INPUT DATA:
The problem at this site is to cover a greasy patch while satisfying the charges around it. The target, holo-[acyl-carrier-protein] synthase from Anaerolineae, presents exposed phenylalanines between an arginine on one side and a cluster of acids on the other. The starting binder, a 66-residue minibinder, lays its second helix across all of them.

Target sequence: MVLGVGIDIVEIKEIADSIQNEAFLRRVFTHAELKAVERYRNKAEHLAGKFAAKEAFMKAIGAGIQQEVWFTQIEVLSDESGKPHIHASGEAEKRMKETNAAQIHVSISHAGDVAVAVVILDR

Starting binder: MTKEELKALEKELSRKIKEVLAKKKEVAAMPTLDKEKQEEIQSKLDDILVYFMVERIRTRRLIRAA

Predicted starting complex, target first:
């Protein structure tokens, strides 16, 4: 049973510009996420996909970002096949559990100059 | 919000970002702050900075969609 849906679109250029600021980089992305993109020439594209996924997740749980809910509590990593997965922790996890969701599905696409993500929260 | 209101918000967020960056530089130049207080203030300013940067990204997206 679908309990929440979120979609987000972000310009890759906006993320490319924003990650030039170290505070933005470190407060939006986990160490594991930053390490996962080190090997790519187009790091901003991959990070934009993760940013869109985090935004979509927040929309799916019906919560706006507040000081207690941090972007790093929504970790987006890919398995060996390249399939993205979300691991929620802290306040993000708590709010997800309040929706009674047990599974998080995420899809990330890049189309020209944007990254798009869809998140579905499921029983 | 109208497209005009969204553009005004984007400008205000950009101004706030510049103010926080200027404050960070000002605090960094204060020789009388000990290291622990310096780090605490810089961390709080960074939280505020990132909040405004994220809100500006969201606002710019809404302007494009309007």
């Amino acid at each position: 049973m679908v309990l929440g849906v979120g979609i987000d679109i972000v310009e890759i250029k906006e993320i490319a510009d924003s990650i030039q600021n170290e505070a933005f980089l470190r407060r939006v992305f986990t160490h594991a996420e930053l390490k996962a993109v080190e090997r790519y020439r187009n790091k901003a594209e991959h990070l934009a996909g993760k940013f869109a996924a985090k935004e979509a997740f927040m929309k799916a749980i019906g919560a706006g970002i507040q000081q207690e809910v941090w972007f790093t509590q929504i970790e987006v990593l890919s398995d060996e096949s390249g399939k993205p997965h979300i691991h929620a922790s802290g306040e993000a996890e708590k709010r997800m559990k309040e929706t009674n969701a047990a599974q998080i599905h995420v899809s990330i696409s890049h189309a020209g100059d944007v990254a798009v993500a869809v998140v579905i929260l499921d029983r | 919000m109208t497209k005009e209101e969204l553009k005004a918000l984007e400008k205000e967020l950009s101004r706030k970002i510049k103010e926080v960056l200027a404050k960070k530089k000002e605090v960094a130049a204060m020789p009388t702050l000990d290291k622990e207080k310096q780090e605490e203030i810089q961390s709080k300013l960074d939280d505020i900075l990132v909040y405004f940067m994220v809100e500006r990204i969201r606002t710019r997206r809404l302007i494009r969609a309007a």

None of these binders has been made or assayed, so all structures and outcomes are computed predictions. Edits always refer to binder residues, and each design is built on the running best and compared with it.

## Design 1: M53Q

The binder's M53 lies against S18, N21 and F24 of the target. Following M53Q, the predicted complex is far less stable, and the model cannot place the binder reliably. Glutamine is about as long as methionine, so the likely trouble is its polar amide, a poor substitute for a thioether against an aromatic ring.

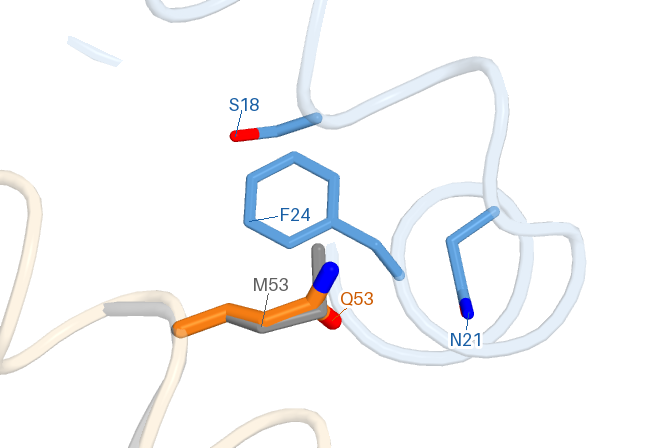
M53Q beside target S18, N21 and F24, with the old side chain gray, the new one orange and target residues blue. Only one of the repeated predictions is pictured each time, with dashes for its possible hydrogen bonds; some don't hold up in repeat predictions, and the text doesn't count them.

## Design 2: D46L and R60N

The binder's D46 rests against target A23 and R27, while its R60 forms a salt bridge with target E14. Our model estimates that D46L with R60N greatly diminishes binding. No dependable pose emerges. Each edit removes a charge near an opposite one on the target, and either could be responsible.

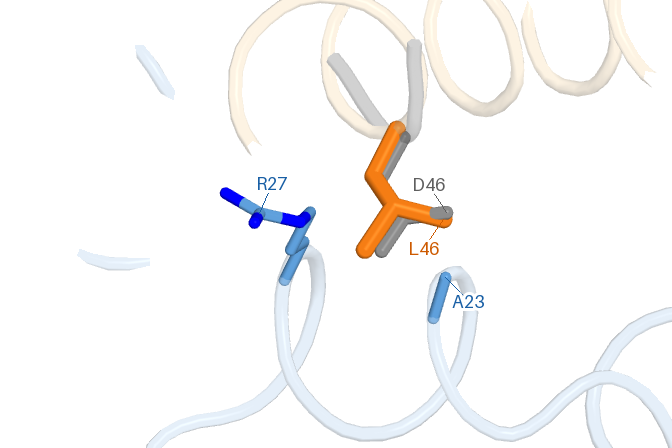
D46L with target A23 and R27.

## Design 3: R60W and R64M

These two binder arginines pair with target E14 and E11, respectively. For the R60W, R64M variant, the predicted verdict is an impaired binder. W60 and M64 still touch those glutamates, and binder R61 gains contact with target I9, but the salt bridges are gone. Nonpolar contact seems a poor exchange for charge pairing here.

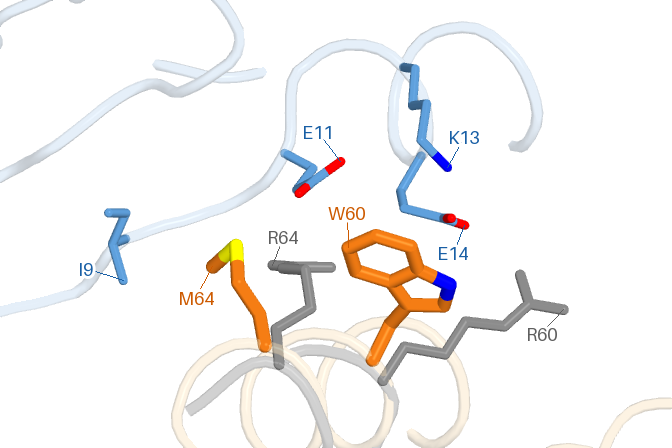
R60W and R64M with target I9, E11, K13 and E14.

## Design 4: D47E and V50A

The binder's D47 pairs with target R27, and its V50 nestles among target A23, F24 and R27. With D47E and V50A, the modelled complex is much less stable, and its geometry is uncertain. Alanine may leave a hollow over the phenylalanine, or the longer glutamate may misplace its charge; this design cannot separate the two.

YOUR GOAL: Give back exactly the lines above that run from the one with "The binder's D46" to the one with "## Design 4: D47E and V50A", including both, with the pictures left out.

YOUR SOLUTION:
The binder's D46 rests against target A23 and R27, while its R60 forms a salt bridge with target E14. Our model estimates that D46L with R60N greatly diminishes binding. No dependable pose emerges. Each edit removes a charge near an opposite one on the target, and either could be responsible.

D46L with target A23 and R27.

## Design 3: R60W and R64M

These two binder arginines pair with target E14 and E11, respectively. For the R60W, R64M variant, the predicted verdict is an impaired binder. W60 and M64 still touch those glutamates, and binder R61 gains contact with target I9, but the salt bridges are gone. Nonpolar contact seems a poor exchange for charge pairing here.

R60W and R64M with target I9, E11, K13 and E14.

## Design 4: D47E and V50A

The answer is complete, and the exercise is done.